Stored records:
****************

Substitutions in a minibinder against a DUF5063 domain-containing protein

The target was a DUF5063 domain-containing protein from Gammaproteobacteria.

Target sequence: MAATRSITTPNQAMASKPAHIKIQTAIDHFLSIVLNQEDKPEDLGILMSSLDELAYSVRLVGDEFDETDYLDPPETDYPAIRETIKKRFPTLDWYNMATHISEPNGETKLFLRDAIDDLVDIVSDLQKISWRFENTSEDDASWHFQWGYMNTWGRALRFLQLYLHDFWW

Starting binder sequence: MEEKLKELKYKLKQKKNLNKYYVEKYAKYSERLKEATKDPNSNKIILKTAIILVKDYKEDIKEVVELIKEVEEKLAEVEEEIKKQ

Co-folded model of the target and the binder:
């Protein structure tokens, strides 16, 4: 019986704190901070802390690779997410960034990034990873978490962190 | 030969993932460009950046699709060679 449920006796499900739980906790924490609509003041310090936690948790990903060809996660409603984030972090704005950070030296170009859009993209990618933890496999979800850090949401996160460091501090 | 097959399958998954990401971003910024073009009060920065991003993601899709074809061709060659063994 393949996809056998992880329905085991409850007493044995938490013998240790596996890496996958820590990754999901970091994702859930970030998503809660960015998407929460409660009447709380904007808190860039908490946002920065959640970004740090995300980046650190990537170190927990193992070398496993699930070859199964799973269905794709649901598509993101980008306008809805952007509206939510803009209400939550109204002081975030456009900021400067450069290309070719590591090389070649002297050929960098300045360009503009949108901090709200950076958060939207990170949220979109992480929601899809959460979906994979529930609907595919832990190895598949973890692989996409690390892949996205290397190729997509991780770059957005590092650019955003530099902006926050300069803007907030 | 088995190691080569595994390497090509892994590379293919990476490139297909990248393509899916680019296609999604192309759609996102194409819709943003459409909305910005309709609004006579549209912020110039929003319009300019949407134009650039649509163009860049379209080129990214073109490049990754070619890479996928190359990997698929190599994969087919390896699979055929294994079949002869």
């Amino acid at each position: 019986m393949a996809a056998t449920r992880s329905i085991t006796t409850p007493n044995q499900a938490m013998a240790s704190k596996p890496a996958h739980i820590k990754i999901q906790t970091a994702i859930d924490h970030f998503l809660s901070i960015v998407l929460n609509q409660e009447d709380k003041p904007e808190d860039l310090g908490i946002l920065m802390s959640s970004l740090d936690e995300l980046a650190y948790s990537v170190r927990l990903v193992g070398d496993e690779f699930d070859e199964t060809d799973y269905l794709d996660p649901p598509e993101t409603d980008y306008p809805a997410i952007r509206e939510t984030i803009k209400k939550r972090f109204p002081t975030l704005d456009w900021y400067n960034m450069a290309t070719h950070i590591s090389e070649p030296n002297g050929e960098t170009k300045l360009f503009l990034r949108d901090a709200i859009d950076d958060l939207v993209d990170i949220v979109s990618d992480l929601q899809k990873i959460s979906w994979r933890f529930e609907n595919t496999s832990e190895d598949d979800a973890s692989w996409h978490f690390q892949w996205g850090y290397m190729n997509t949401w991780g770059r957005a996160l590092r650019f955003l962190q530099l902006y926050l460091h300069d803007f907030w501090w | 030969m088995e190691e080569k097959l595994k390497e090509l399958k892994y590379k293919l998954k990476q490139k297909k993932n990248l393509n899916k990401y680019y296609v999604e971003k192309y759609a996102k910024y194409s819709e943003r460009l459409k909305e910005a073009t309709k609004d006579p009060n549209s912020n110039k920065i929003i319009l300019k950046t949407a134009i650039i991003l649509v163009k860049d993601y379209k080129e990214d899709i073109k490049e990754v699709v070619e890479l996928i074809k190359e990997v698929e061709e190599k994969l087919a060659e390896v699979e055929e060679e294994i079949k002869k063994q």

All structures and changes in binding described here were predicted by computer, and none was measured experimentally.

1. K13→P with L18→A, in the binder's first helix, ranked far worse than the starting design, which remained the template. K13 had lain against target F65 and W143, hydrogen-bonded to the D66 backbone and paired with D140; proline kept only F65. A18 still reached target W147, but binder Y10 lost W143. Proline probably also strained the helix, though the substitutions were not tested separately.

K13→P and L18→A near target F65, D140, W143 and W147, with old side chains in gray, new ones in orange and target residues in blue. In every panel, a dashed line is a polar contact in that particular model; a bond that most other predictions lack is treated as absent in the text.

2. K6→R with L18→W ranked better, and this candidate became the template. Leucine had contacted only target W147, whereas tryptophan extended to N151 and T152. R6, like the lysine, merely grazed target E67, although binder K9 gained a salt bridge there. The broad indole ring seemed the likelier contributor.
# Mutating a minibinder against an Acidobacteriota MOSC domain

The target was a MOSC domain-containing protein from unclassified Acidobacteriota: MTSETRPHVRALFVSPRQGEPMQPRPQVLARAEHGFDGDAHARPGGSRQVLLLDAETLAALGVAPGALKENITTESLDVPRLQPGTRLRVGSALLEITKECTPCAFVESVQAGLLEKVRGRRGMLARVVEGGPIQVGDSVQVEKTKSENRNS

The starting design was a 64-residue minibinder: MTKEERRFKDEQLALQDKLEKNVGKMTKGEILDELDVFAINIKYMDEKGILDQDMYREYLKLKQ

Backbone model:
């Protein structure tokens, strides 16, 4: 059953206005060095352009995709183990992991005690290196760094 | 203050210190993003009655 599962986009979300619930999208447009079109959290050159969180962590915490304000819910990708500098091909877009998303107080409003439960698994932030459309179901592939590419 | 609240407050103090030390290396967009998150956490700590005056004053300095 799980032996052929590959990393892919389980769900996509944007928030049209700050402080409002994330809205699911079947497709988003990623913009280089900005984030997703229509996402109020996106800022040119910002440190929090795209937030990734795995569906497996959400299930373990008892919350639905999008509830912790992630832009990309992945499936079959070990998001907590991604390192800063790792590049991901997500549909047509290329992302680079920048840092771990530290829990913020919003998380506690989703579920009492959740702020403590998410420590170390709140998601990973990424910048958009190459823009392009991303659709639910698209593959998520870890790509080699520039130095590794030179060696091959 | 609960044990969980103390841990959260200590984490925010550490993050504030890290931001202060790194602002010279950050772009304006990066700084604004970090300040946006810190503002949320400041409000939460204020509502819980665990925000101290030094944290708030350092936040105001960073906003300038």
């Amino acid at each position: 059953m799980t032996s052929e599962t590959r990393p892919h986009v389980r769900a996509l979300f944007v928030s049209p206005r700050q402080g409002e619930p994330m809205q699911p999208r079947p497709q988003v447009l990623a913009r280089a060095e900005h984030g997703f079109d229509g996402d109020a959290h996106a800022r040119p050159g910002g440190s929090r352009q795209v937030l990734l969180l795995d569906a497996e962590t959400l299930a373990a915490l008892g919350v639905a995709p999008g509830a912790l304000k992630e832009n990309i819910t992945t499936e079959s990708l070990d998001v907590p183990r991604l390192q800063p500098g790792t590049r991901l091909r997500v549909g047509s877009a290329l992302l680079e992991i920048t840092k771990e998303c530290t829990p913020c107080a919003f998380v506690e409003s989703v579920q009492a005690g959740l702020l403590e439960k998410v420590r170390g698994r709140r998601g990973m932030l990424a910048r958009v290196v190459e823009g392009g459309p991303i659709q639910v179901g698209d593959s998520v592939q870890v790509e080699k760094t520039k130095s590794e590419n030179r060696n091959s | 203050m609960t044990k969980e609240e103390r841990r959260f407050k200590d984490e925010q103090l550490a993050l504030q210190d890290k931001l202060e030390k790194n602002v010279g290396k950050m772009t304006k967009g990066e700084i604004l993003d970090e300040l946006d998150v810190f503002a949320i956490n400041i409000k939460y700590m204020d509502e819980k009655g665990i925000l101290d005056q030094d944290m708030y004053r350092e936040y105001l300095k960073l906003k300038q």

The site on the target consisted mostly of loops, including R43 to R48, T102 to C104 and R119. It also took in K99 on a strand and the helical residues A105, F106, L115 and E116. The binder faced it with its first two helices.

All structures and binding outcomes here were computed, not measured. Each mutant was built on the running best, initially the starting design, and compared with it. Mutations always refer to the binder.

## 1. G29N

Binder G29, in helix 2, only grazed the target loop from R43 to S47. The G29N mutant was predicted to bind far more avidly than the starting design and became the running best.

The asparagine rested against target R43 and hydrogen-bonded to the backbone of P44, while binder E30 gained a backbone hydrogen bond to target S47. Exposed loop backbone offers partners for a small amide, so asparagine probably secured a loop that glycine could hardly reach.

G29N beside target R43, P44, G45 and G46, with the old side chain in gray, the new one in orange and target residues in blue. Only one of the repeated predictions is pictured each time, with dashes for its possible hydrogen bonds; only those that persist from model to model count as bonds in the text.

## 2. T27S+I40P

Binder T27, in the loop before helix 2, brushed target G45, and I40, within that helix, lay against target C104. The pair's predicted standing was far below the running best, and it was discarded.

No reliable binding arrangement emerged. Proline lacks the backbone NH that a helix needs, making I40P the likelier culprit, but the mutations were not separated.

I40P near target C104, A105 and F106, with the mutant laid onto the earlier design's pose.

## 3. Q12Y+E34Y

****************

[EXERCISE DESCRIPTION] What is wanted is the line containing "Binder T27, in" and every line after it through the last line of the entries, printed exactly.

[EXERCISE SOLUTION]
Binder T27, in the loop before helix 2, brushed target G45, and I40, within that helix, lay against target C104. The pair's predicted standing was far below the running best, and it was discarded.

No reliable binding arrangement emerged. Proline lacks the backbone NH that a helix needs, making I40P the likelier culprit, but the mutations were not separated.

I40P near target C104, A105 and F106, with the mutant laid onto the earlier design's pose.

## 3. Q12Y+E34Y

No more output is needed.